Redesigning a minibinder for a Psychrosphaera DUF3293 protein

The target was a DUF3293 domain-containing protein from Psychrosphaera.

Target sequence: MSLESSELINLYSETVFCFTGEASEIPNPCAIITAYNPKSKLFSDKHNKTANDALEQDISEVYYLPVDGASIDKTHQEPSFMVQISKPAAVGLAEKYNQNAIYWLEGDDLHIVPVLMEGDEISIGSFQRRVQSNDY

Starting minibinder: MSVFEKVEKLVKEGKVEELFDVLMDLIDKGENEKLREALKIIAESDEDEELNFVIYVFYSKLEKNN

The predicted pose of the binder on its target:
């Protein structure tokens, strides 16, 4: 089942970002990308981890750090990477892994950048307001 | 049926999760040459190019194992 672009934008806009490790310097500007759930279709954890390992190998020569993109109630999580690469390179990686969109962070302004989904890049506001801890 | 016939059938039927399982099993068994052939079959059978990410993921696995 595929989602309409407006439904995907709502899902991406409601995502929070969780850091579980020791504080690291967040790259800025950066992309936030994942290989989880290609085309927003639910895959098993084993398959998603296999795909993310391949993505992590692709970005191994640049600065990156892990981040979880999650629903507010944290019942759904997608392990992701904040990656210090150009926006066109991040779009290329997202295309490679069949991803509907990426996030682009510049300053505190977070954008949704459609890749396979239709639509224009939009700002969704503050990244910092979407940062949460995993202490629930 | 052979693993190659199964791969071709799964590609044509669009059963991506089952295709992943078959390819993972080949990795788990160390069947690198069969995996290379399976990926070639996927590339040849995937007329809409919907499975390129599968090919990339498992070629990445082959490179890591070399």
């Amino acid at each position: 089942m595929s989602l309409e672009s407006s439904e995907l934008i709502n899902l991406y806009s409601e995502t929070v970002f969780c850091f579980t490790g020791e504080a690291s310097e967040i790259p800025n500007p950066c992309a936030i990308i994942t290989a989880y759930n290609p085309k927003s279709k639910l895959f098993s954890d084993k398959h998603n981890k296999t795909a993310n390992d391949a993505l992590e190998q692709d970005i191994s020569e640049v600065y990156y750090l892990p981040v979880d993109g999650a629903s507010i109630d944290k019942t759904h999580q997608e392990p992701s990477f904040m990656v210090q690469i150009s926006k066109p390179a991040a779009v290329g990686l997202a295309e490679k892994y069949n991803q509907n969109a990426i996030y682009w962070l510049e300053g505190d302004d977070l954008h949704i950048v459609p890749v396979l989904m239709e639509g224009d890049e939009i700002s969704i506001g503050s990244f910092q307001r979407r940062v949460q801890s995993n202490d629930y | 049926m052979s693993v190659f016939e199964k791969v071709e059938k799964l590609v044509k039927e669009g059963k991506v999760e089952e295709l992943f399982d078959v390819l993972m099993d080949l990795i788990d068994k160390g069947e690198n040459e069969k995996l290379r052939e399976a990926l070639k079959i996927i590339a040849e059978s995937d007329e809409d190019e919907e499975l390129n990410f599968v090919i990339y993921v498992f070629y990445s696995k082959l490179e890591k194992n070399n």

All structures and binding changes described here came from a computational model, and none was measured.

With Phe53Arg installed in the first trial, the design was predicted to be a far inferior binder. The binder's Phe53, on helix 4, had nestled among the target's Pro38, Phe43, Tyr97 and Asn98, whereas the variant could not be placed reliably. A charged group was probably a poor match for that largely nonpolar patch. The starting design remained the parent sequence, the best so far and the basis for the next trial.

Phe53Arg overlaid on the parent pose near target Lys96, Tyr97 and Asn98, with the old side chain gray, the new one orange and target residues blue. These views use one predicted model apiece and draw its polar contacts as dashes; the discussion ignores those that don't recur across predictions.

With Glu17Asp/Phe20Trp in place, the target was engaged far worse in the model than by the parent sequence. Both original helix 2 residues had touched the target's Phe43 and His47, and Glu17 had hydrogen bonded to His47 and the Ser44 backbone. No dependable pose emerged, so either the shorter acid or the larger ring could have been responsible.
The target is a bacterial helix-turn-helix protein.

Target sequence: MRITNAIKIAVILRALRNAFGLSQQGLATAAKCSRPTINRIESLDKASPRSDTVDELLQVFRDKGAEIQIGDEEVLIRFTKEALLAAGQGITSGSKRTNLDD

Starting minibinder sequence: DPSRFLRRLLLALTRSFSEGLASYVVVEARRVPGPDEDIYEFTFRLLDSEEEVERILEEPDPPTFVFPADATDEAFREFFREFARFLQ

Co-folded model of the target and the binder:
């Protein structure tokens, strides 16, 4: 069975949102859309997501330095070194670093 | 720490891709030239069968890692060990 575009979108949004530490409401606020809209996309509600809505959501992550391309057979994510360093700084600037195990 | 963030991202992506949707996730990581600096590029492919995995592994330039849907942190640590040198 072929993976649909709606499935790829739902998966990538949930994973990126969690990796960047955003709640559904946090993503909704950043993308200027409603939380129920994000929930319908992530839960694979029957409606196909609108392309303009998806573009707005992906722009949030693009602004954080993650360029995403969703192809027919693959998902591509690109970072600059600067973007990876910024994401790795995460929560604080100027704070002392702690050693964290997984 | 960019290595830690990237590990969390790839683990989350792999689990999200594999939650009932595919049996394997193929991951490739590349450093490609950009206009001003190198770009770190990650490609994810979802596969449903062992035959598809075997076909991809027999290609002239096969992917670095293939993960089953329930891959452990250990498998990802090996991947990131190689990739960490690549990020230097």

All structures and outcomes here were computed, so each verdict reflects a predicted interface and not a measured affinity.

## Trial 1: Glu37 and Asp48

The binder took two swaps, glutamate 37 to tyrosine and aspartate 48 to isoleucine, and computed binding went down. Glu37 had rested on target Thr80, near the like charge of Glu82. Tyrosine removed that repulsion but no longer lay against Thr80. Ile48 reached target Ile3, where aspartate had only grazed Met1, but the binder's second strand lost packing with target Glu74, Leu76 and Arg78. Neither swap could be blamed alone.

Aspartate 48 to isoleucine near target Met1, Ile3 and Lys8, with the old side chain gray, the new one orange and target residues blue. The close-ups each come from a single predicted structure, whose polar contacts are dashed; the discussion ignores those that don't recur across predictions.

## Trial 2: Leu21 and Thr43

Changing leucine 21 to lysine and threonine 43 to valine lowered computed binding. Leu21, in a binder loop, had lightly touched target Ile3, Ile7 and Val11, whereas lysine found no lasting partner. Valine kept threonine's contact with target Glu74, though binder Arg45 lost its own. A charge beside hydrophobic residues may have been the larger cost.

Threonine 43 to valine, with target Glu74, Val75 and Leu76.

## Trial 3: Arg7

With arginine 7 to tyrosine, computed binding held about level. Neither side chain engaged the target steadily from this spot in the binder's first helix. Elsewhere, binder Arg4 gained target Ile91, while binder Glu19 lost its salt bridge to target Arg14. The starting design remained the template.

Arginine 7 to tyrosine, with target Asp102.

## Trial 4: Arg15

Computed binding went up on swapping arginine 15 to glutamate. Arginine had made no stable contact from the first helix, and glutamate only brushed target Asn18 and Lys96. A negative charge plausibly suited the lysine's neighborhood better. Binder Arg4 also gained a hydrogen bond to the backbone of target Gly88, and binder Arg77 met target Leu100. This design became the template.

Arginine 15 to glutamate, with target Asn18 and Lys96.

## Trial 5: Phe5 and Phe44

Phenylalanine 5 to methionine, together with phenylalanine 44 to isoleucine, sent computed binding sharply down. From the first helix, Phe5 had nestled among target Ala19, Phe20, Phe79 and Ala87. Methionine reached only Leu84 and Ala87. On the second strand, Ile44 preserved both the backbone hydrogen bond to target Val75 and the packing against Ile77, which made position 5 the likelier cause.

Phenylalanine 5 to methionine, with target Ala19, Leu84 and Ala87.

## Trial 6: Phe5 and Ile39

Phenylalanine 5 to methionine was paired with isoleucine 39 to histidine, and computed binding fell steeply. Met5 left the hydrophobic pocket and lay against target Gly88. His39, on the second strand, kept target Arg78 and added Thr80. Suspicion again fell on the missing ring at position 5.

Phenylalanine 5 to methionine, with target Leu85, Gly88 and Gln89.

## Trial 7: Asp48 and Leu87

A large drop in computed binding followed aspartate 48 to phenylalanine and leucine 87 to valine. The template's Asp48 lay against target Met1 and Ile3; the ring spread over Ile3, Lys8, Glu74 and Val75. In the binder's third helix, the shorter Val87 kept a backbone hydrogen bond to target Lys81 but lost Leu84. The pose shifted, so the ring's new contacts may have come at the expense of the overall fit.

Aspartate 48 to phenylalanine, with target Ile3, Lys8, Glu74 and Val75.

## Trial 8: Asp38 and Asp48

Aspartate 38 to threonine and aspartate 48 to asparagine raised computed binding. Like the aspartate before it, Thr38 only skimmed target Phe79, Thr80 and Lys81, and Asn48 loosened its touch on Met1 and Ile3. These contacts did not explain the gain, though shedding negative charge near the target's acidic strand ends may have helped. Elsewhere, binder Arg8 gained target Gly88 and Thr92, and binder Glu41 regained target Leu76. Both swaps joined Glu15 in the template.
- - -
## ACTIVITY:
Return every line of the listing above where "structures" appears.

## REPLY TO THE TASK:
All structures and binding changes described here came from a computational model, and none was measured.
All structures and outcomes here were computed, so each verdict reflects a predicted interface and not a measured affinity.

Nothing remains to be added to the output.